▸ TASK PROMPT:
Go through the entries below and copy each line containing the word "draw".

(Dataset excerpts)

● ● ●

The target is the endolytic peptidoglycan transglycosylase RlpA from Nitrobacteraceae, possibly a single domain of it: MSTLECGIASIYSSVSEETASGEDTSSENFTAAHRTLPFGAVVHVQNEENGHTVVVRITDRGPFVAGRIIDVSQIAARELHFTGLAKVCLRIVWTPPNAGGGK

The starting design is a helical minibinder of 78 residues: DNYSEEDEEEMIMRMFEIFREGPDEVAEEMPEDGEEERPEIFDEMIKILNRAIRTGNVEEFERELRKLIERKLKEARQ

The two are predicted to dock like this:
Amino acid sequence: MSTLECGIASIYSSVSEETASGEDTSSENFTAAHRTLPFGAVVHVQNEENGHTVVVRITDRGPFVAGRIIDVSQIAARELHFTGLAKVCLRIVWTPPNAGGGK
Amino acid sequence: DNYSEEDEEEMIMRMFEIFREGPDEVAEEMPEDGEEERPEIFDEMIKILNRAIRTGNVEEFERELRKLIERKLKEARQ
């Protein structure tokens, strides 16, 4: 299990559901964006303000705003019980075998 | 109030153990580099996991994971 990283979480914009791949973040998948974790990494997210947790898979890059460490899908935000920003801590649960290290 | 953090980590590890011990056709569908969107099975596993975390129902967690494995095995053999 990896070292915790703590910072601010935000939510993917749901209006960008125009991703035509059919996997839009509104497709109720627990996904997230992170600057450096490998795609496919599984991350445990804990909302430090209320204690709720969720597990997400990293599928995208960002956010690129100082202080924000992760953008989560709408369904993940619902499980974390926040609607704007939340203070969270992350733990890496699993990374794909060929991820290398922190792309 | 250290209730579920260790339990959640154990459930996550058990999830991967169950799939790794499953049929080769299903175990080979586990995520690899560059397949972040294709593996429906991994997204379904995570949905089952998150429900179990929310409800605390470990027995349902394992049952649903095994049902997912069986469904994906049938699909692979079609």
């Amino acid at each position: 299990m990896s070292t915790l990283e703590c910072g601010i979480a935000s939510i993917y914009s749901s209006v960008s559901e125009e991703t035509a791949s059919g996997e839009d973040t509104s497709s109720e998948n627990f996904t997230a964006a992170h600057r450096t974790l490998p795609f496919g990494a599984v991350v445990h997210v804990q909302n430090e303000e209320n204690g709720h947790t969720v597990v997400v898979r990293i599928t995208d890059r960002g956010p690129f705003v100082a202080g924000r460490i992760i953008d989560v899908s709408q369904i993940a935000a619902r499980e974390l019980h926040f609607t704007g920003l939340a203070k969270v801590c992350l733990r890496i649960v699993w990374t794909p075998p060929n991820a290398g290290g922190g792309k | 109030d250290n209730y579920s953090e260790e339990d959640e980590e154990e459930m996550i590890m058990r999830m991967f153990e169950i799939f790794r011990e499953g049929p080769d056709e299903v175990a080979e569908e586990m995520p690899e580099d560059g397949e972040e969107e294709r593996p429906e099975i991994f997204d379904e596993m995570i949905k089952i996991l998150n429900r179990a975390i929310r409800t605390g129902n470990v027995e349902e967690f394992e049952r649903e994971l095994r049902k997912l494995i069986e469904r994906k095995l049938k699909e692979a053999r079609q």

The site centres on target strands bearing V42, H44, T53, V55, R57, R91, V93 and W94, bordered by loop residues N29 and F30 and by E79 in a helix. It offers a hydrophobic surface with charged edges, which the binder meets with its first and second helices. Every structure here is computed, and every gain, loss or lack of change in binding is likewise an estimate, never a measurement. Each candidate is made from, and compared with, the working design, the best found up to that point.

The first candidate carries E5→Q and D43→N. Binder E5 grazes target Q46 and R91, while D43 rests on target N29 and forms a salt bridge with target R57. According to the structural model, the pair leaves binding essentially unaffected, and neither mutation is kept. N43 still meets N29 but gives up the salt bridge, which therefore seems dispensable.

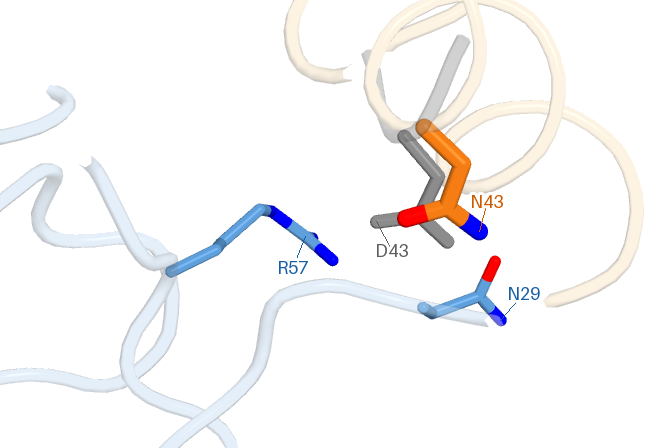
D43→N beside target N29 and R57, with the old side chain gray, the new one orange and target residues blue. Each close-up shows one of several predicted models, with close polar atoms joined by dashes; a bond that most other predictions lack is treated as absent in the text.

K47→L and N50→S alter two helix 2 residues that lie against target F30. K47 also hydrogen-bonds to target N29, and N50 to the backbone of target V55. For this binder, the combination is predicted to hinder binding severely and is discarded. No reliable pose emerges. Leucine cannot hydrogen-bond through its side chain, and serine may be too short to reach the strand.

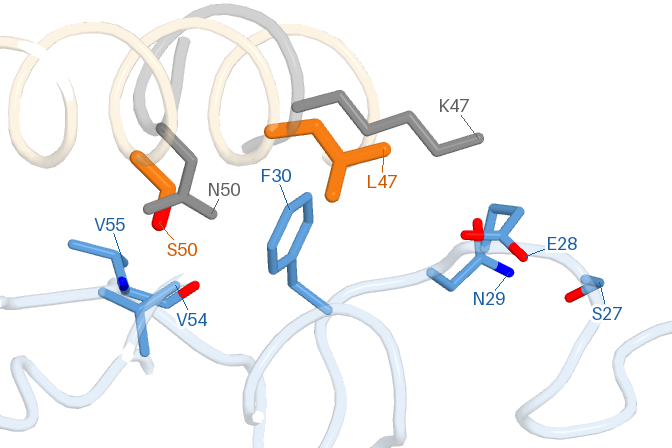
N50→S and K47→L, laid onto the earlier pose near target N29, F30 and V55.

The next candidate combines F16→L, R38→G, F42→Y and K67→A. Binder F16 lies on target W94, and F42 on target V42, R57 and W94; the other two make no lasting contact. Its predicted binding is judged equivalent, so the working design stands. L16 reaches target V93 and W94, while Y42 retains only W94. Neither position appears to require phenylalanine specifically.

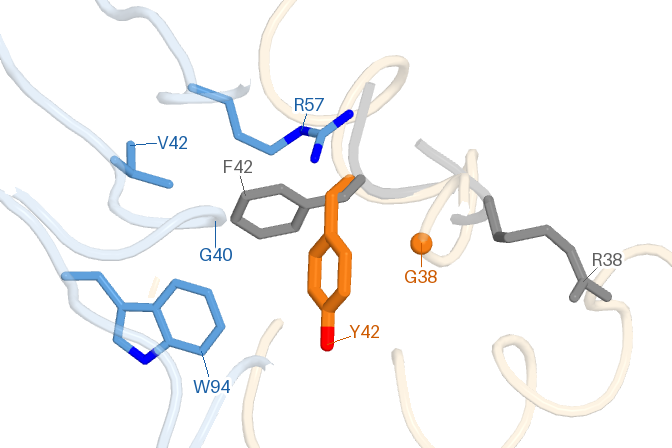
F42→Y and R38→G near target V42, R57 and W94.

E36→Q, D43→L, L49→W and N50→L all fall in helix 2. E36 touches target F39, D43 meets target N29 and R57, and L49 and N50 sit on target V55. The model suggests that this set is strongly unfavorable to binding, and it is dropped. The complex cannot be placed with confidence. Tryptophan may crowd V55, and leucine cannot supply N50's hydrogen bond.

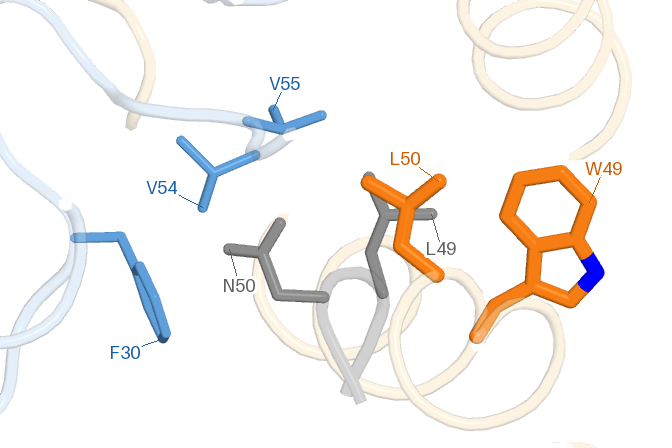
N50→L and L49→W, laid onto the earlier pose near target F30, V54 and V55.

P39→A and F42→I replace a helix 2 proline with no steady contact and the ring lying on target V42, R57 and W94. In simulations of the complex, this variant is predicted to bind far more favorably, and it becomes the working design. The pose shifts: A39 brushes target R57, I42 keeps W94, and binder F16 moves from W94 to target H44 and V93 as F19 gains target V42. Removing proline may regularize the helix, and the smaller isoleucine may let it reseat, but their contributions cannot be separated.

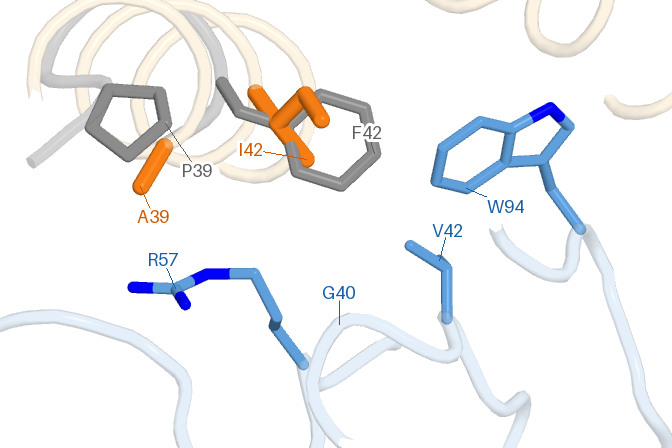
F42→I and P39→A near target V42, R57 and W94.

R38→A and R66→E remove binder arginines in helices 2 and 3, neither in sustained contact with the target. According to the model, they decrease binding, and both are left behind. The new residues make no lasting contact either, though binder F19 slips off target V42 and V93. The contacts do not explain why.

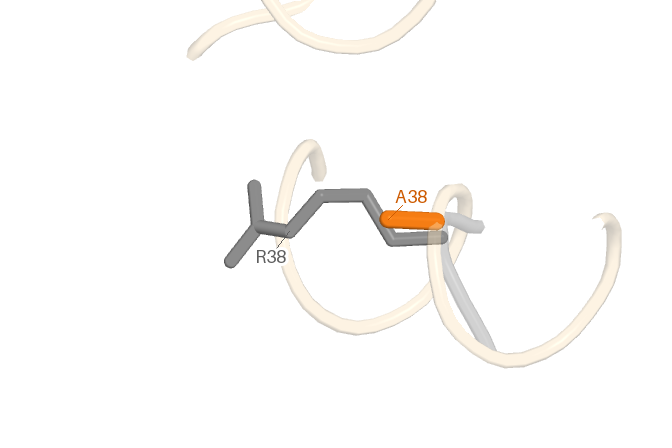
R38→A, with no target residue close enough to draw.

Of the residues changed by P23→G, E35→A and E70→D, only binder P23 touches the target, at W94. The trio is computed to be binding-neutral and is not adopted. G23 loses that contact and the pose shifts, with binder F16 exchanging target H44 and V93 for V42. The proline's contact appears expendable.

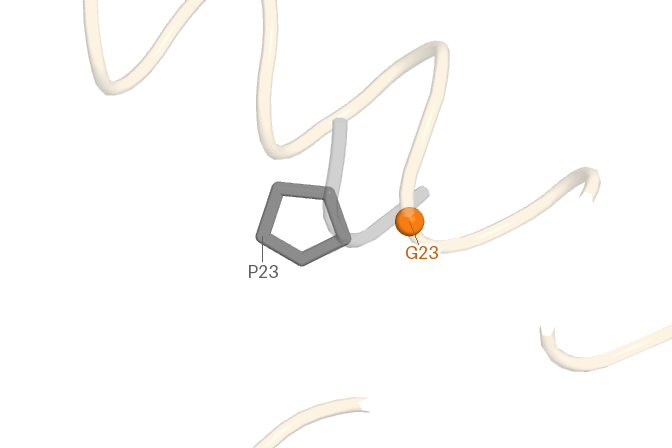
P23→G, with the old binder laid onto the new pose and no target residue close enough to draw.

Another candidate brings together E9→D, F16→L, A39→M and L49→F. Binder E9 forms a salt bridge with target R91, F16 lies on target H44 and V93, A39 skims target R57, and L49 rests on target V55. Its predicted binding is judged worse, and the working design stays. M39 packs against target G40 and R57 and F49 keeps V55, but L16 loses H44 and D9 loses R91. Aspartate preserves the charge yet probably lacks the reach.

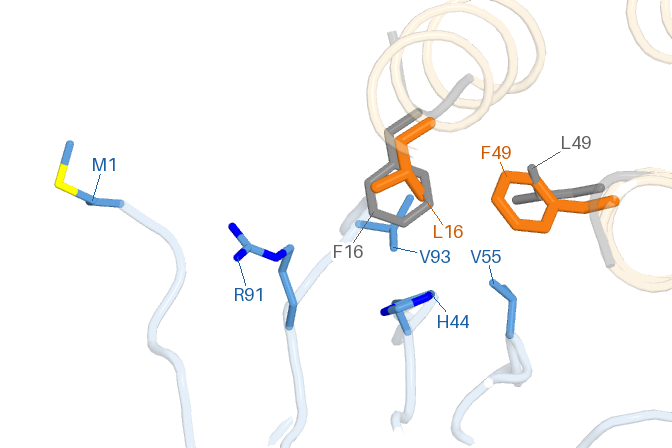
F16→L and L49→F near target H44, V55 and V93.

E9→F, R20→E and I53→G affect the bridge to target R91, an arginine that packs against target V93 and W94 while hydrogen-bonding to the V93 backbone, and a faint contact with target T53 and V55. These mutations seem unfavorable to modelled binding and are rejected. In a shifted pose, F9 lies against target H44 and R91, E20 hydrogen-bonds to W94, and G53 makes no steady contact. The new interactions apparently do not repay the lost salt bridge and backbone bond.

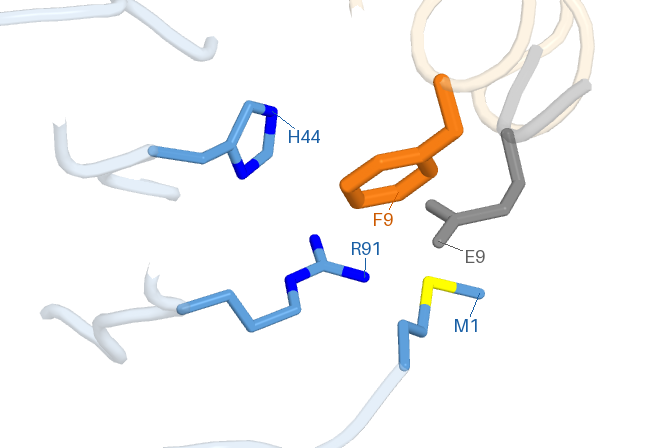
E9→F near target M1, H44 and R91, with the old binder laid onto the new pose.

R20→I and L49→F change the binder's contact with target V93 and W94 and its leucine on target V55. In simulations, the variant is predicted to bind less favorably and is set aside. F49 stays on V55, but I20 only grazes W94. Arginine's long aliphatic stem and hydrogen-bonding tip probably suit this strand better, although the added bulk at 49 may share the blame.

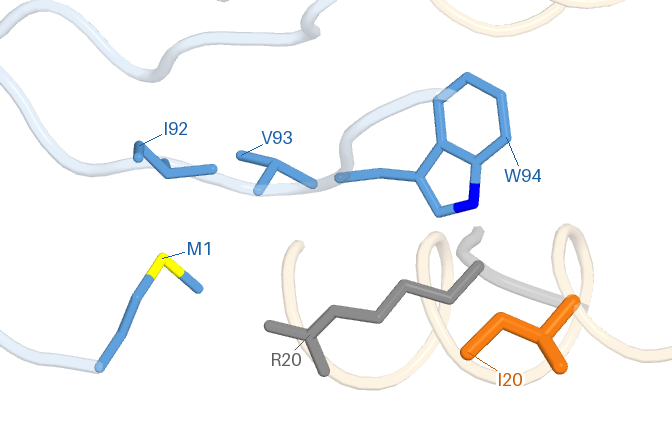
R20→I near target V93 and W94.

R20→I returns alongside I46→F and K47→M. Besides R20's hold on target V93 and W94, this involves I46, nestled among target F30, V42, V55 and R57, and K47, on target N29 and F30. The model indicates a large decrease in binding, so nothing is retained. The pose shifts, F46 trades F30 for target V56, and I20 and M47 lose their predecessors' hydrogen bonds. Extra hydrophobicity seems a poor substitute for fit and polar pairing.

● ● ●

▸ RESULT:
R38→A, with no target residue close enough to draw.
P23→G, with the old binder laid onto the new pose and no target residue close enough to draw.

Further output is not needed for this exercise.